Cela commence par un jeu du destin : les premières éditions du Notre-Dame de Paris de Victor Hugo étaient incomplètes, plusieurs chapitres ayant été égarés avant l'impression. Parmi ces chapitres, retrouvés par la suite et ajoutés aux éditions suivantes, le second chapitre du livre Vème, "
Ceci tuera cela", auquel nous nous intéressons. Dans ce court chapitre, Victor Hugo exprime une théorie qu'il juge vraie mais espère fausse sur le long terme : "
Ceci tuera cela. Le livre tuera l'édifice", ou encore "
L'imprimerie tuera l'architecture". La mémoire des premiers hommes fut retranscrite en premier lieu sur le sol, de "

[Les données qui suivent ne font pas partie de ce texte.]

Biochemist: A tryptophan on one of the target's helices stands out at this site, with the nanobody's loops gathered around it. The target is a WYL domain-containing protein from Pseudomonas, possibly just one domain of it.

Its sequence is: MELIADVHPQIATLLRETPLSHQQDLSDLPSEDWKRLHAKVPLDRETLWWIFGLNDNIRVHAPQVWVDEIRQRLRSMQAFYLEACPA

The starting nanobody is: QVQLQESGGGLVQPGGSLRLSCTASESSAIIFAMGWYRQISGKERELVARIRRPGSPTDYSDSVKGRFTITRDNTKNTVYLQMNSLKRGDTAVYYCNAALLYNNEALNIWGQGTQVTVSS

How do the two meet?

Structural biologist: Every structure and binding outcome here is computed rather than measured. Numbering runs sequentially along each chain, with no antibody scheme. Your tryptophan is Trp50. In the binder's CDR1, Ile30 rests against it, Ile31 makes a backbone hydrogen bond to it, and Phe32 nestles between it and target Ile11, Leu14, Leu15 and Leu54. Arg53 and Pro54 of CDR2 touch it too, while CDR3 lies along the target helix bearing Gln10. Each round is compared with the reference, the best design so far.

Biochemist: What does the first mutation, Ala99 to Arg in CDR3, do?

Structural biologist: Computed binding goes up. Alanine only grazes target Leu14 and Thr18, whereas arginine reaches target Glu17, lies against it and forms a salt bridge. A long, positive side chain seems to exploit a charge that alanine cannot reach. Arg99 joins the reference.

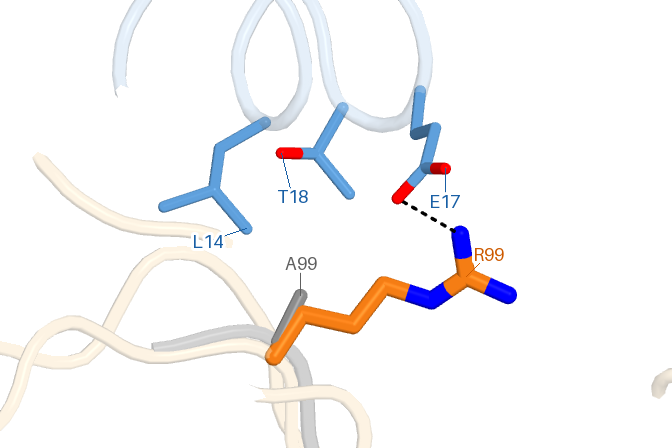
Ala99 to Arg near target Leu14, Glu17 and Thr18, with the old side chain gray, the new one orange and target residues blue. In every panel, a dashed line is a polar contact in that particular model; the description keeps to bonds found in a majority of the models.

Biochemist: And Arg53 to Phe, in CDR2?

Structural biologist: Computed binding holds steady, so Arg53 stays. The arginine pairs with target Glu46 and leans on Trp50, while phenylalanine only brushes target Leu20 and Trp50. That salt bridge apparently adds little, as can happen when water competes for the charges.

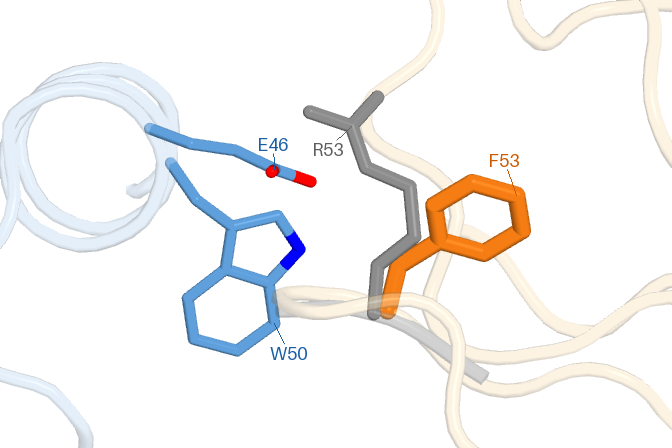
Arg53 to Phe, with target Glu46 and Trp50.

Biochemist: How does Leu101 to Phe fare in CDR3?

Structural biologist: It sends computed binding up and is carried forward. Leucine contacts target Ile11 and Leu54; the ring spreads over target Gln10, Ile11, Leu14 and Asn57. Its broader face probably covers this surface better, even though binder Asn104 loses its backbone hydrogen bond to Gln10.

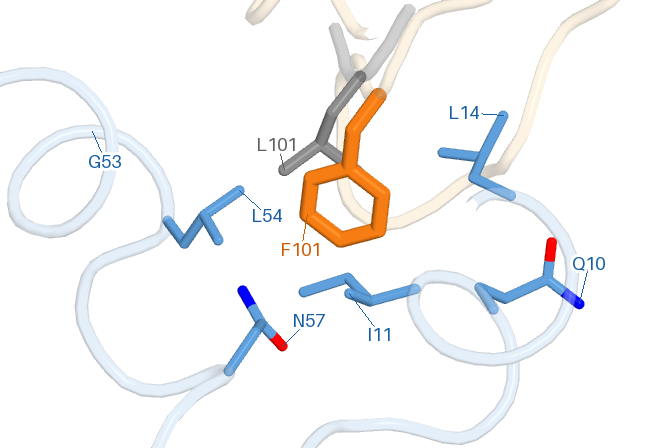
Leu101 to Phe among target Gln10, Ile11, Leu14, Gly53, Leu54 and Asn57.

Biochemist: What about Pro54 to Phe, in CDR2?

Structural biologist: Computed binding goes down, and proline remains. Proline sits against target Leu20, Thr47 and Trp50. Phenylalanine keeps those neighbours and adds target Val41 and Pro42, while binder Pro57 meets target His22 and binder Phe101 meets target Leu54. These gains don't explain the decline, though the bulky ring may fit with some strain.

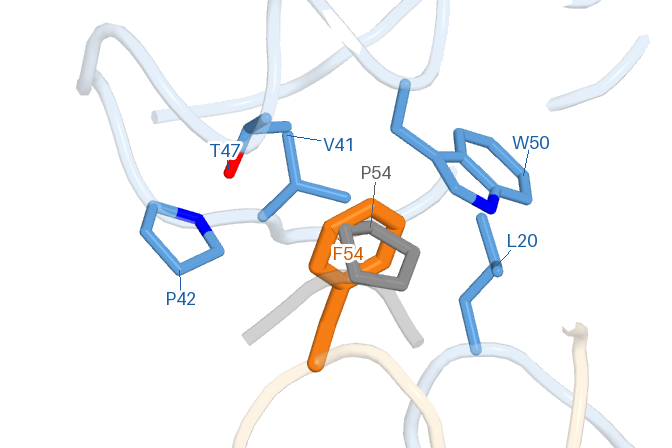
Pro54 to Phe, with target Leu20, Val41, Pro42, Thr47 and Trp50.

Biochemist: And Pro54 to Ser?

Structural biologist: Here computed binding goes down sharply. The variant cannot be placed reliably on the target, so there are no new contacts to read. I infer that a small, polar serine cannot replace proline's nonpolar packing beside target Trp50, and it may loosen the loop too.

simples quartiers de roche que le fer n'avait pas touchés, dit Moïse". Puis on éleva la pierre, on construisit une grammaire complète, des monuments à la foi, où tout était symbole : le choix du lieu de construction, les éléments de construction, la forme des édifices, leur enchevêtrement horizontal, vertical, ... "
Ainsi, durant les six mille premières années du monde, depuis la pagode la plus immémoriale de l'Hindoustan jusqu'à la cathédrale de Cologne, l'architecture a été la grande peinture du genre humain" écrit Victor Hugo en 1831.
"
Toute civilisation commence par la théocratie et finit par la démocratie. Cette loi de la liberté succédant à l'unité est écrite dans l'architecture". Selon Victor Hugo, l'architecture ne se limite pas à la retranscription dans la pierre des tables de loi des religions, car lorsque la foi faiblit sous les attaques de la libre pensée, l'architecture demeure : lorsqu'au retour des croisades, la seigneurie, puis le peuple, remplace le sacerdoce, l'architecture s'adapte. L'architecture romane meurt, remplacée par des oeuvres d'artistes, "

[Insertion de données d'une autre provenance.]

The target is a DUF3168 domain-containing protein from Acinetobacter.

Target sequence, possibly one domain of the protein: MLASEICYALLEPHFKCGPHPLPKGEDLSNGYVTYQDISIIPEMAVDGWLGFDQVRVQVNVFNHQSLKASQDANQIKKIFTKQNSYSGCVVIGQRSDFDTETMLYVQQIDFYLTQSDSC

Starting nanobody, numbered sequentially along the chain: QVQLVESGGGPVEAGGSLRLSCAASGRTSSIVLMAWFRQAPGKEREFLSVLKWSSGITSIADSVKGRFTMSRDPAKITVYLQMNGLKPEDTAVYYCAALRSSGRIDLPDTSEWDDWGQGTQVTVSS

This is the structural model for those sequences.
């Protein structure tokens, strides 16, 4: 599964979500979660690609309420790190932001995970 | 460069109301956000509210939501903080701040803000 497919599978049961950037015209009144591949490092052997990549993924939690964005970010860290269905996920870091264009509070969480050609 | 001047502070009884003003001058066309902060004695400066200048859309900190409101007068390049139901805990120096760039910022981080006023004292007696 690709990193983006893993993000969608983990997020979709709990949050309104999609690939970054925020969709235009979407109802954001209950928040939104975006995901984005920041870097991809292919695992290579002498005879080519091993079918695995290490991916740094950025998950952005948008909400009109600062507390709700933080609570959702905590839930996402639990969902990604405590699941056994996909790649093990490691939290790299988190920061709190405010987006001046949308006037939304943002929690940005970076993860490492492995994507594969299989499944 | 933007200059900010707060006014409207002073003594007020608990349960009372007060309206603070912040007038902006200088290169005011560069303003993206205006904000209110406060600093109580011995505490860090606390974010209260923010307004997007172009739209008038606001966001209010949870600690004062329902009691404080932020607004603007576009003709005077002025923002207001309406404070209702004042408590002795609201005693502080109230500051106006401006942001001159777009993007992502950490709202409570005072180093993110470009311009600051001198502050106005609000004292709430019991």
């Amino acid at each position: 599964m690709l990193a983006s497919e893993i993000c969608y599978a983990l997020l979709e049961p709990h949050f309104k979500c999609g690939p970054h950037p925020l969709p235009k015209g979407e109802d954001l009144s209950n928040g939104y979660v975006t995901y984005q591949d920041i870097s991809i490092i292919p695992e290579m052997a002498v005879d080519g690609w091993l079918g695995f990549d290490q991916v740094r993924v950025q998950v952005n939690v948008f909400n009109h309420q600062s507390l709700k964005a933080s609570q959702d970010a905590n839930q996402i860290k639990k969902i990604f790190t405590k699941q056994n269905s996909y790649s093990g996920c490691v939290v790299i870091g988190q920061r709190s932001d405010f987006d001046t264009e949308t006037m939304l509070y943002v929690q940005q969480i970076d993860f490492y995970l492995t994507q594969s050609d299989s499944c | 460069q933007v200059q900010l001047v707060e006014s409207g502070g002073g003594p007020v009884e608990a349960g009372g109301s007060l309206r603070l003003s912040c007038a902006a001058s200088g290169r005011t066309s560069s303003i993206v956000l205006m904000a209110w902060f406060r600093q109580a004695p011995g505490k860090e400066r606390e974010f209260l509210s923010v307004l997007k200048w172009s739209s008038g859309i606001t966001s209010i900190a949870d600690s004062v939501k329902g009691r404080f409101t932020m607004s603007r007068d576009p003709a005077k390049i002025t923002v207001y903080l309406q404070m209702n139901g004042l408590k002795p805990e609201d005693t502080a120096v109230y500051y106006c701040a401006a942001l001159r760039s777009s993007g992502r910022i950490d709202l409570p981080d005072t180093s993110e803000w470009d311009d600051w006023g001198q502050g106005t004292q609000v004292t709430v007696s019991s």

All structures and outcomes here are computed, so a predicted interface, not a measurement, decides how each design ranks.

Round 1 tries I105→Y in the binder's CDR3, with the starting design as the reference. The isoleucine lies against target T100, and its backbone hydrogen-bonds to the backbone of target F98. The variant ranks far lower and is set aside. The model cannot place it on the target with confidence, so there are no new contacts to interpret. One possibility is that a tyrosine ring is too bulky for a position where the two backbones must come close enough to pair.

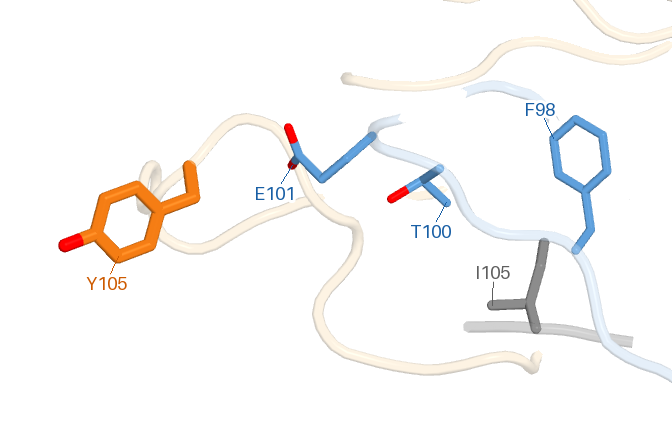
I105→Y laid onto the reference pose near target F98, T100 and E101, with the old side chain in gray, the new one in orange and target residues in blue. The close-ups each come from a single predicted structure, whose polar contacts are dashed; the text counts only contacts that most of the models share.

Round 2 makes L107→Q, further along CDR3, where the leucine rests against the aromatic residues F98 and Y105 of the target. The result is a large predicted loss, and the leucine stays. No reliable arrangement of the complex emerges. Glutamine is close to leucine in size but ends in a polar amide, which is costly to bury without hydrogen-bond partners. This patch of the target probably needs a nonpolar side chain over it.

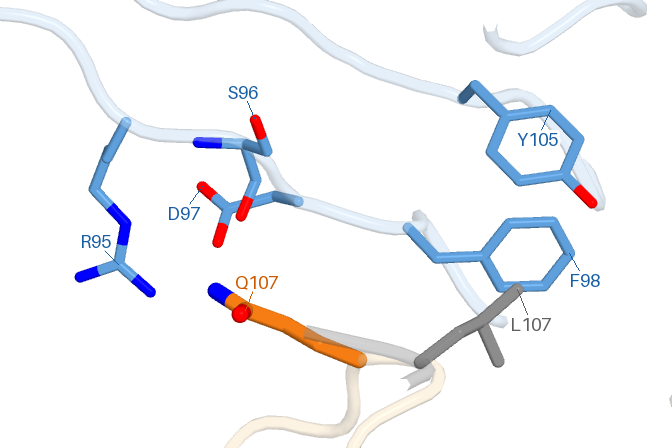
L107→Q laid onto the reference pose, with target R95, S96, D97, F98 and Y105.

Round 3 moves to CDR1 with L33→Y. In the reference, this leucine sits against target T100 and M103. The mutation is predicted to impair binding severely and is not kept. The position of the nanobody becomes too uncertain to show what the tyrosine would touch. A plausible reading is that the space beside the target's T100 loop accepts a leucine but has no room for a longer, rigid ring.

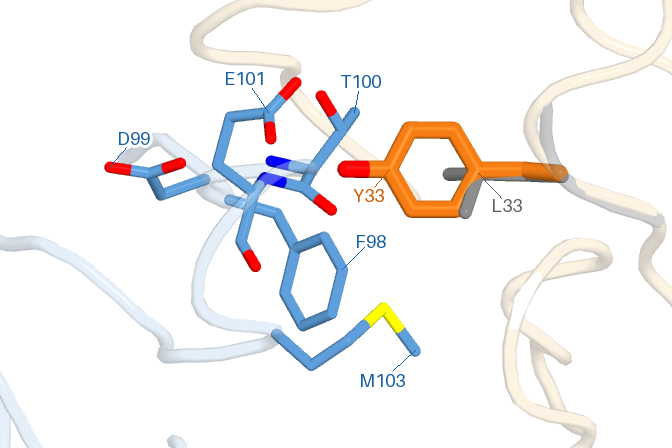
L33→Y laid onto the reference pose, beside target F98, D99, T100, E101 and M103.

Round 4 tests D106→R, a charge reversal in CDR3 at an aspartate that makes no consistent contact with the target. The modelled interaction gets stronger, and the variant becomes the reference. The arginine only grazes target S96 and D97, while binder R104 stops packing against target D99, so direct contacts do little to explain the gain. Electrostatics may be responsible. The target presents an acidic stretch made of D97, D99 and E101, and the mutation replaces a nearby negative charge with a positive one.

la cathédrale elle-même (...) échappe au prêtre et tombe au pouvoir de l'artiste. (...) Le génie et l'originalité populaires font la besogne que faisaient les évêques". Hugo cite des exemples de l'absence de respect des architectes pour le culte : "
Il existe à cette époque, pour la pensée écrite en pierre, un privilège tout à fait comparable à notre liberté actuelle de la presse". Amusant : "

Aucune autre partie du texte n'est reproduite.